5 How can we get organised locally?
If you want to change something, get together with another person or gather together a group of like-minded people. If you are already connected into networks and interest groups, you have the makings of an interest group, lobbying group or pressure group.
It is good to have community groups and maternity units are stronger if they have a group of past services users who become friends of the unit.
Maternity services that have a multi-disciplinary partnership with service users at the centre, an MSLC or maternity voices partnership, are a resource to be supported and used.
You may want to set up a small action group or a sub-committee form an existing maternity committee to take forward an issue. (You could have a formal group embedded in the health system and a community action group that is more grass-roots and more independent. Make sure there is communication between the two groups for maximum impact.)
Share out tasks, and keep reporting back to each other. Actions may include finding out…
· …the numbers of births in units, history of increase/decrease in bookings/births (see Q&As above).
· …do you have an active MSLC and or other service user involvement structures and/or individual service user activists you can work with?
· …Is there likely to be local support from local newspapers, other local interest groups and charities?
If there’s an NCT branch, Positive Birth Group, AIMs contact, Breastfeeding Network, or doula nearby, contact them and ask to meet for a chat.
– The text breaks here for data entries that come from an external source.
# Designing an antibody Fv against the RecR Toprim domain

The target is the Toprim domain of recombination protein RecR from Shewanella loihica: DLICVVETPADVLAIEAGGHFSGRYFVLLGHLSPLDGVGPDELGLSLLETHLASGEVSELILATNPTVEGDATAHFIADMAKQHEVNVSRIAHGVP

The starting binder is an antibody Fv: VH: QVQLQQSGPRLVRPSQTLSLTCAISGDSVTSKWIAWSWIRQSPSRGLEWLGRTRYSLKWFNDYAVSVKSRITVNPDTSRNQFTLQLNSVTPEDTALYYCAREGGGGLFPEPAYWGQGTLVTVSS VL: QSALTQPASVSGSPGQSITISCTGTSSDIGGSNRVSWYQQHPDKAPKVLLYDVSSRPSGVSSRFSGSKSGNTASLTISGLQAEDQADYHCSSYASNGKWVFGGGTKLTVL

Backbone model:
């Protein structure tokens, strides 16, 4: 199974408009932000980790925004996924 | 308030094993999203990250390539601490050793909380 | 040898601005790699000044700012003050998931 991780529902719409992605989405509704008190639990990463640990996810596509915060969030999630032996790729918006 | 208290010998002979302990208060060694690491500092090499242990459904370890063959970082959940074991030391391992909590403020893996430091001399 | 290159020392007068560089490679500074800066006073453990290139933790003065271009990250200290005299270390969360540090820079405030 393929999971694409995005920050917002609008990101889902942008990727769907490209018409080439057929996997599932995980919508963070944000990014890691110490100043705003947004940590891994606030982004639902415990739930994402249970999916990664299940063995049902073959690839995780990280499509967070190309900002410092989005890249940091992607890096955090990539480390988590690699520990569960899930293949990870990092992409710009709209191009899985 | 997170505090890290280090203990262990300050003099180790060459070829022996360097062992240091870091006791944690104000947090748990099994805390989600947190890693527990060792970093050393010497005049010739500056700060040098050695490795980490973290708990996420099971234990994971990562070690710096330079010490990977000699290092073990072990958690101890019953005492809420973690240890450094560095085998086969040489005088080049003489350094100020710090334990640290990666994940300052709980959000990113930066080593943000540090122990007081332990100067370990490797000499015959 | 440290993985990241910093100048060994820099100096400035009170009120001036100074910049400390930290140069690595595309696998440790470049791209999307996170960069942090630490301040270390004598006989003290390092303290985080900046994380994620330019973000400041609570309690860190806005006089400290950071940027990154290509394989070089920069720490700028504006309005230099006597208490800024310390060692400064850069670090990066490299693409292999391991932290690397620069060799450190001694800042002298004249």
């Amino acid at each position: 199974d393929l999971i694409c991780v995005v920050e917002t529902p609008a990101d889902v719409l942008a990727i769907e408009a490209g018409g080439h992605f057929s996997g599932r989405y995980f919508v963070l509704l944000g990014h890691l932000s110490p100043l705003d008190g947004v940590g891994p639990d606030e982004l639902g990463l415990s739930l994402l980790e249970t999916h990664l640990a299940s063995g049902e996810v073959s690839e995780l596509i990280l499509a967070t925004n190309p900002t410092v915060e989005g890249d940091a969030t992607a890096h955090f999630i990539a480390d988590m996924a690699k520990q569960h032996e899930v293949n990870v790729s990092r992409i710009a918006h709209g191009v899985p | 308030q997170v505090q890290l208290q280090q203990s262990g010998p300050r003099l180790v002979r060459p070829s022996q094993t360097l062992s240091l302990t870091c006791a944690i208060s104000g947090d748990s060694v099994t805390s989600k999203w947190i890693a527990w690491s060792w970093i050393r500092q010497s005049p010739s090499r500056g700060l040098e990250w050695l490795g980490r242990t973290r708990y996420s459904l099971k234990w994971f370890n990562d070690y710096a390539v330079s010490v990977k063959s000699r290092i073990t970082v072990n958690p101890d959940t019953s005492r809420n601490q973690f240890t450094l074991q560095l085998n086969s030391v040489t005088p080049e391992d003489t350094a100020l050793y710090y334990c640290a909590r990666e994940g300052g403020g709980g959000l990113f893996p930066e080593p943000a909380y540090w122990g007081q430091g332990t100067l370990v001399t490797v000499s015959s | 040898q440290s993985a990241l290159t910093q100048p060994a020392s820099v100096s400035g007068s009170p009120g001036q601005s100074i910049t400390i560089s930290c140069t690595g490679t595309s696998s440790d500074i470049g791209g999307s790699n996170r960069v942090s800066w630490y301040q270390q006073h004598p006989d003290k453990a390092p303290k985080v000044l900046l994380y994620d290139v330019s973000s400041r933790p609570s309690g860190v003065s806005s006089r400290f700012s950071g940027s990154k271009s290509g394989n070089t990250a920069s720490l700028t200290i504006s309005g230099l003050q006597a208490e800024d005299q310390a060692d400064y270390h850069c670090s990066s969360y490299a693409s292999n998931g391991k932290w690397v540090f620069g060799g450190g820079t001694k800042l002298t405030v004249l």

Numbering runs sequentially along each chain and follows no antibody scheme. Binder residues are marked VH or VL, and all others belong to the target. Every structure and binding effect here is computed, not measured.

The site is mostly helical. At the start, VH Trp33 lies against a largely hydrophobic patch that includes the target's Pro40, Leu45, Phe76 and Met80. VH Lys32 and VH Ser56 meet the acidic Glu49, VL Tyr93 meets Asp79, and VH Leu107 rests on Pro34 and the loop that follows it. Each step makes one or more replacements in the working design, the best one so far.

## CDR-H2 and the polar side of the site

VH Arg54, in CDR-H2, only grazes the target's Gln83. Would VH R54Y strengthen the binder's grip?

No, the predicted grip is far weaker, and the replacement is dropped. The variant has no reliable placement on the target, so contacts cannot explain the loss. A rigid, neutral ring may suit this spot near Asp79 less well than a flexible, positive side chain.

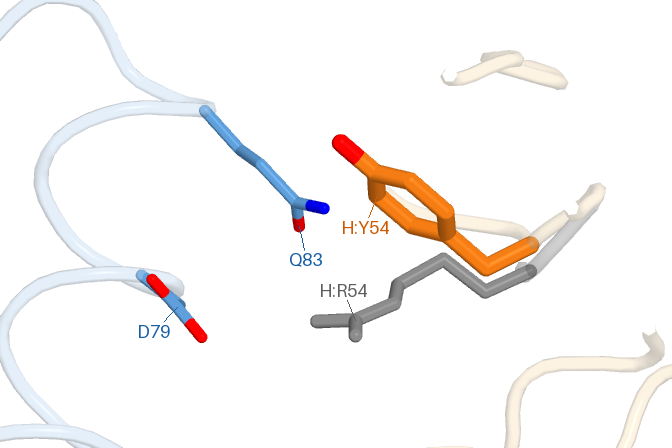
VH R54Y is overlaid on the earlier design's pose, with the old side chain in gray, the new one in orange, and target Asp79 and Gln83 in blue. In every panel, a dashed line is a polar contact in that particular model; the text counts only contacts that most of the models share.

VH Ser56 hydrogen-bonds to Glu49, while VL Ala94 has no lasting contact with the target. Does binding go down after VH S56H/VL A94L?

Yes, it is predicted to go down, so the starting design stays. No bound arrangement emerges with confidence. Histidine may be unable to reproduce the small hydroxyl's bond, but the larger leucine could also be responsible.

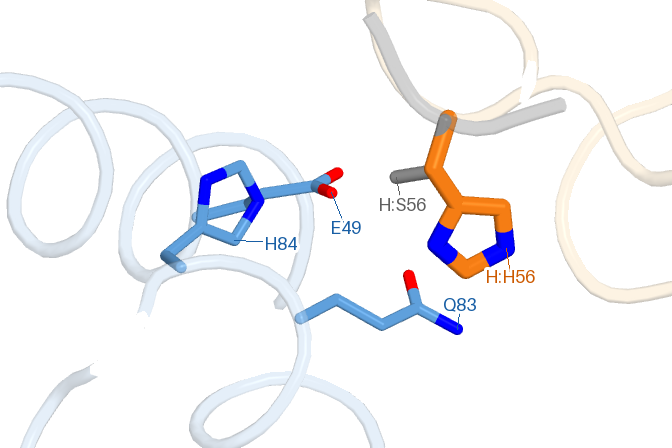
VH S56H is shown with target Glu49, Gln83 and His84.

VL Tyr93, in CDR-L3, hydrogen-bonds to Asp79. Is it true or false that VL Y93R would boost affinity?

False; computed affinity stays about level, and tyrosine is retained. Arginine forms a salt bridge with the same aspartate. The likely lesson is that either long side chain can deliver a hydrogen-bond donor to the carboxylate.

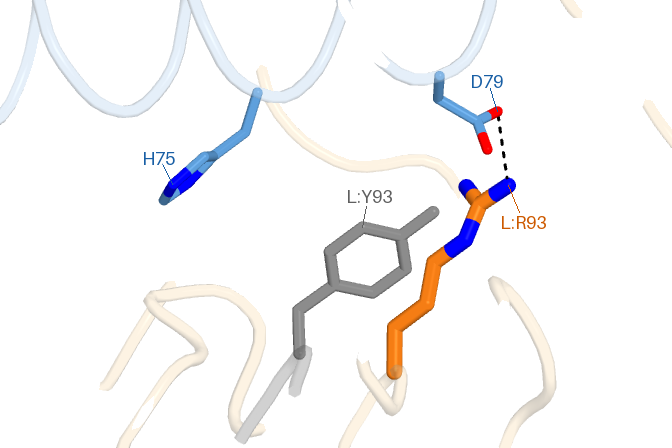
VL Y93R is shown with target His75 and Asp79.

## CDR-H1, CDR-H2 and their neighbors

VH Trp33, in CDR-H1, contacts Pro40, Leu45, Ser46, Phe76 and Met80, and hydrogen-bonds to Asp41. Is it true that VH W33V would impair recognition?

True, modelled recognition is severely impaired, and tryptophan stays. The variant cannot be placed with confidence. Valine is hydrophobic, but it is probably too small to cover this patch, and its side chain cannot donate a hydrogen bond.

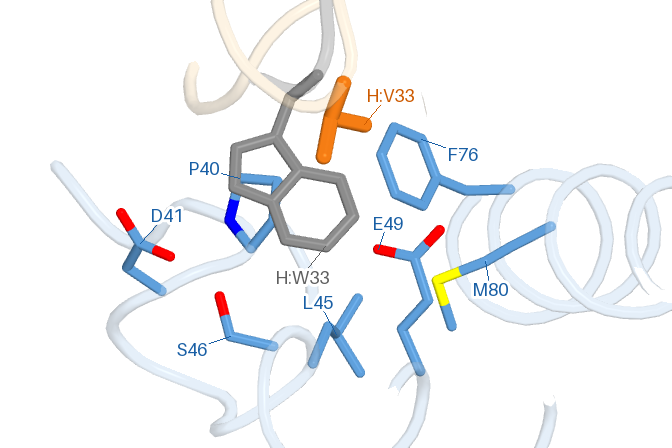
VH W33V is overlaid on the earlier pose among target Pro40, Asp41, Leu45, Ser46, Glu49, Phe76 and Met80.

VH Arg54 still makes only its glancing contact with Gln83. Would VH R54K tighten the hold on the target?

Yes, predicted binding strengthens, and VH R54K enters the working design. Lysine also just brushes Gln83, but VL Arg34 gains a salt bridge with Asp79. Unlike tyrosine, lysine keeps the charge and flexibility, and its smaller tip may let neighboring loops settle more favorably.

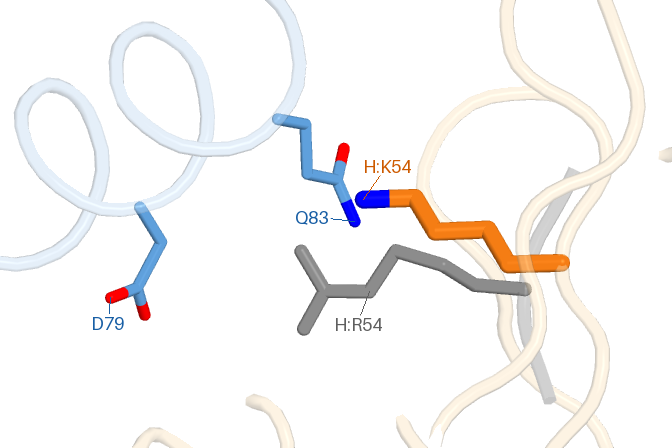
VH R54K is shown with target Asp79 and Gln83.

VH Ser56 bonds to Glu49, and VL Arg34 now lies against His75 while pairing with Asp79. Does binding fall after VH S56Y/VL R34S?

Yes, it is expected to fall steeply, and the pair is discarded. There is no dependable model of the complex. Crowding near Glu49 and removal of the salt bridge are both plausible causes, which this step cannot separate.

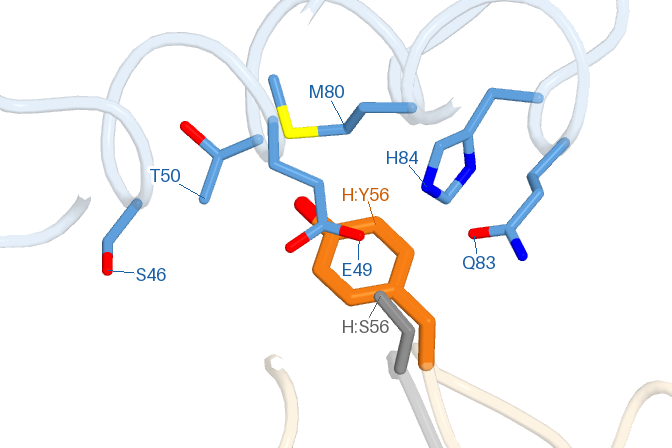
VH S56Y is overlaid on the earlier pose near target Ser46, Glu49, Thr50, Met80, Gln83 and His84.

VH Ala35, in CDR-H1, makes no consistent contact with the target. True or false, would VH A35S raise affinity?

Support is more likely to grow from mutual friendship than a request for a volunteer!
Set up a Facebook or other social media page, and decide on a hashtag (such as #Anytownbirths to use when you tweet, to help build your interest group. Tweet pictures and positive messages, and/or make regular Facebook posts.
5 How can we gather local opinions and get local people involved?
If you want to achieve some kind of change, or make people aware of a positive community asset (or a risk to it), you need to engage people’s attention. Chats at the school gates and local ‘walking and talking’ activities, such as ‘Walking the patch’ where you talk to people using local services, can work well. To do this inside NHS premises you will need permission and may need a criminal records (DBS) check.
You can use social media. Join well established national social media groups, such as Midwifery Unit Network, MatExp (#matexp on Twitter) and/or The Positive Birth Movement, to generate interest, as well as local interest groups, such as an NCT branch Facebook group. Take note of the aims and etiquette for each group.
An online survey with a mix of ‘closed’ and ‘open’ questions can help you to find out what local people think and what they care about. SurveyMonkey offers a free service for a basic survey of fewer than 100 people. Ask midwives, health visitors and community organisations to pass on the details.
If you hold a public event, local press, radio or TV may be interested. An online petition can sometimes be helpful, but you need lots of contacts to drive enough people to the website.